"I wasn't looking forward to Christmas Day if my boy wasn't coming home" - Lizzie's story

Having a premature baby seven weeks early leading up to Christmas was never a possibility I had considered. The fact that things didn't go to plan is something that has taken me some time to make peace with and I'm sharing my story in the hope that another parent in a similar scenario will read this and realise what they feel is completely normal.

I felt rubbish throughout my pregnancy and the 'glow' never arrived, so when I started to fall ill at 33 weeks, I didn’t really notice a change. It wasn’t until one day that I felt so incredibly rubbish that I called for some help and was told it was probably just the general misery of the final trimester, but we did tests to confirm. The results shocked all of us and I was told to go to hospital straight away. I had severe pre-eclampsia and my kidneys had stopped working.

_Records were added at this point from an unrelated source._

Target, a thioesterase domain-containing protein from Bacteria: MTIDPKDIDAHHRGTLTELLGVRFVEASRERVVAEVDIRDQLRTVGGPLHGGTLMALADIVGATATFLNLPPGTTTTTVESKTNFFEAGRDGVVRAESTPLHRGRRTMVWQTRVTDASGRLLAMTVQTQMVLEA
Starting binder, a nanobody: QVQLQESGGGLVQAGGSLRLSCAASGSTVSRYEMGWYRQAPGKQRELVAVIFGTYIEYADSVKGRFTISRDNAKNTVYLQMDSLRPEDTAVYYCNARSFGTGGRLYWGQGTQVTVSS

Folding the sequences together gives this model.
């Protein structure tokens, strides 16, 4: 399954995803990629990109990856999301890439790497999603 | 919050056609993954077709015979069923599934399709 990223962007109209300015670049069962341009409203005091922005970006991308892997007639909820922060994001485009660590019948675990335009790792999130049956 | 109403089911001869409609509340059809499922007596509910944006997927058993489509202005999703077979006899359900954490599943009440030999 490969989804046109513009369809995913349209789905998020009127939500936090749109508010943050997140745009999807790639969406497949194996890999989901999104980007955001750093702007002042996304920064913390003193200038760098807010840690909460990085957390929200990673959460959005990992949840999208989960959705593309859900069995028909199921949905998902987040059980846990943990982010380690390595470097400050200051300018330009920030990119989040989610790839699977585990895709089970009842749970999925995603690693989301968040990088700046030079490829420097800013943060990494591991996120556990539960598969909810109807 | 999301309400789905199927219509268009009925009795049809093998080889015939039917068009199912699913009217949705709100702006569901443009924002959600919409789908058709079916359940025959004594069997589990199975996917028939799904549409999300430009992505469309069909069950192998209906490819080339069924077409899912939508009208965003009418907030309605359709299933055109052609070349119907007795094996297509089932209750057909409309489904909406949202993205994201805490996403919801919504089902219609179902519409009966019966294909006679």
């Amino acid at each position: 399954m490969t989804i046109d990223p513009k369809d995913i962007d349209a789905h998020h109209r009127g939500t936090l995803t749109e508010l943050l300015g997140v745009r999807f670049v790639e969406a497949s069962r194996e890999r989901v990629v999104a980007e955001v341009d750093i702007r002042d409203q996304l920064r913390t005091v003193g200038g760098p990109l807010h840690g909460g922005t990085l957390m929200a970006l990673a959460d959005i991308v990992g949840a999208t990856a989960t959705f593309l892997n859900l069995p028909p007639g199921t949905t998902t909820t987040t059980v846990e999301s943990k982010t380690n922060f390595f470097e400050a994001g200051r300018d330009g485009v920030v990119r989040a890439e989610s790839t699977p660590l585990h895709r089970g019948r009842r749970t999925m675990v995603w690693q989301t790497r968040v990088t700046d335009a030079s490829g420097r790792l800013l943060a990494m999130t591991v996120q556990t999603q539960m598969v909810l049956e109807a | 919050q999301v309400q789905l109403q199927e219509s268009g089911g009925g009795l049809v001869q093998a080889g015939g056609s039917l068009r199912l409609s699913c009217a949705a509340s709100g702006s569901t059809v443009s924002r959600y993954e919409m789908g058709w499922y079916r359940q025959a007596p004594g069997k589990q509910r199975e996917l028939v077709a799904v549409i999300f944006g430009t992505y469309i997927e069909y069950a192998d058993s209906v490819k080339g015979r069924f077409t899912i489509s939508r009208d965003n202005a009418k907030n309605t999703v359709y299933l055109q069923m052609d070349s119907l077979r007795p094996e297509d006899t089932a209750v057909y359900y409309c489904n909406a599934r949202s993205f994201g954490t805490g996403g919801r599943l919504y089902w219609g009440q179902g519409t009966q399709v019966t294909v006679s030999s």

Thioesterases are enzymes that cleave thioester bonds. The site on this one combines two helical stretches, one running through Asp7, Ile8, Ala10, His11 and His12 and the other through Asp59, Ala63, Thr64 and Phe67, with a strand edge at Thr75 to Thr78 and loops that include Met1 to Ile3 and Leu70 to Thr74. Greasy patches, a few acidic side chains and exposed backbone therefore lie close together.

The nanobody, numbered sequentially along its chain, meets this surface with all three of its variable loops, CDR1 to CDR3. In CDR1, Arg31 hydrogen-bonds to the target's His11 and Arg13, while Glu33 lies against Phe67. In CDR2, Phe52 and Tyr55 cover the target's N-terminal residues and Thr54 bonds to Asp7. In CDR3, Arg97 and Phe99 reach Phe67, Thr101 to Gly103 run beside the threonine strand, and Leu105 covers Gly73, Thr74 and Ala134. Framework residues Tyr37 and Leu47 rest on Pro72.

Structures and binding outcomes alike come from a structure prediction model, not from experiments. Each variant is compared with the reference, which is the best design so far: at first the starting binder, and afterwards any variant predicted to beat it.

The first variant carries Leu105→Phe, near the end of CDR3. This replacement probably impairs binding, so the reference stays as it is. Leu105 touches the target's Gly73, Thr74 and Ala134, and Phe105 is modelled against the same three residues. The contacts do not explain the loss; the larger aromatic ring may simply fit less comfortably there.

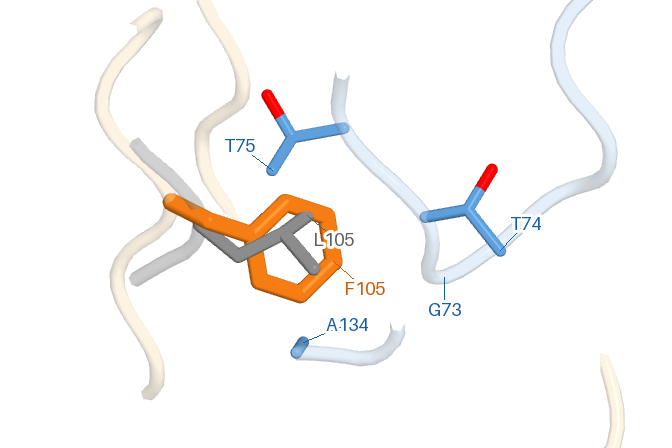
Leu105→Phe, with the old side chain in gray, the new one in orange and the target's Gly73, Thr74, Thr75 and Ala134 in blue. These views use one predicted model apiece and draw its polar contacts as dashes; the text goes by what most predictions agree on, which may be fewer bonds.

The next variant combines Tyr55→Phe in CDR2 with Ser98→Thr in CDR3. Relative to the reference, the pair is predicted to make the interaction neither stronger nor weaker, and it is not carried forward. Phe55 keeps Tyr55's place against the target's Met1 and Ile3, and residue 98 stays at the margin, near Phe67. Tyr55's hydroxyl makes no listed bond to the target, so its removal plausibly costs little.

Luckily the nursery was decorated, but my hospital bag wasn't packed and I had no pram. Deep down part of me still thought this was an overreaction and I would be home that night. I didn't even take my bag to hospital with me because I was so sure this would all be fine.

Whilst in hospital, there were many tests and my condition worsened very quickly. I had a headache so bad that I couldn't speak, I had started on an anti-stroke medication and steroids to help the baby grow. My liver had also stopped working and there was no other option than to deliver the baby.

If I'm completely honest, the rest is a blur. I was very poorly but I do remember somehow thinking that once my baby arrived, we could all go home. I hadn't prepared myself for the fact that we would both be in hospital for some time.

Jackson was born on 4th December and weighed 4lb 2 – a good size, I am told, for 33 weeks. I had a C-section and I don’t remember much else, other than being terrified and completely panicked, but the staff who cared for me were amazing.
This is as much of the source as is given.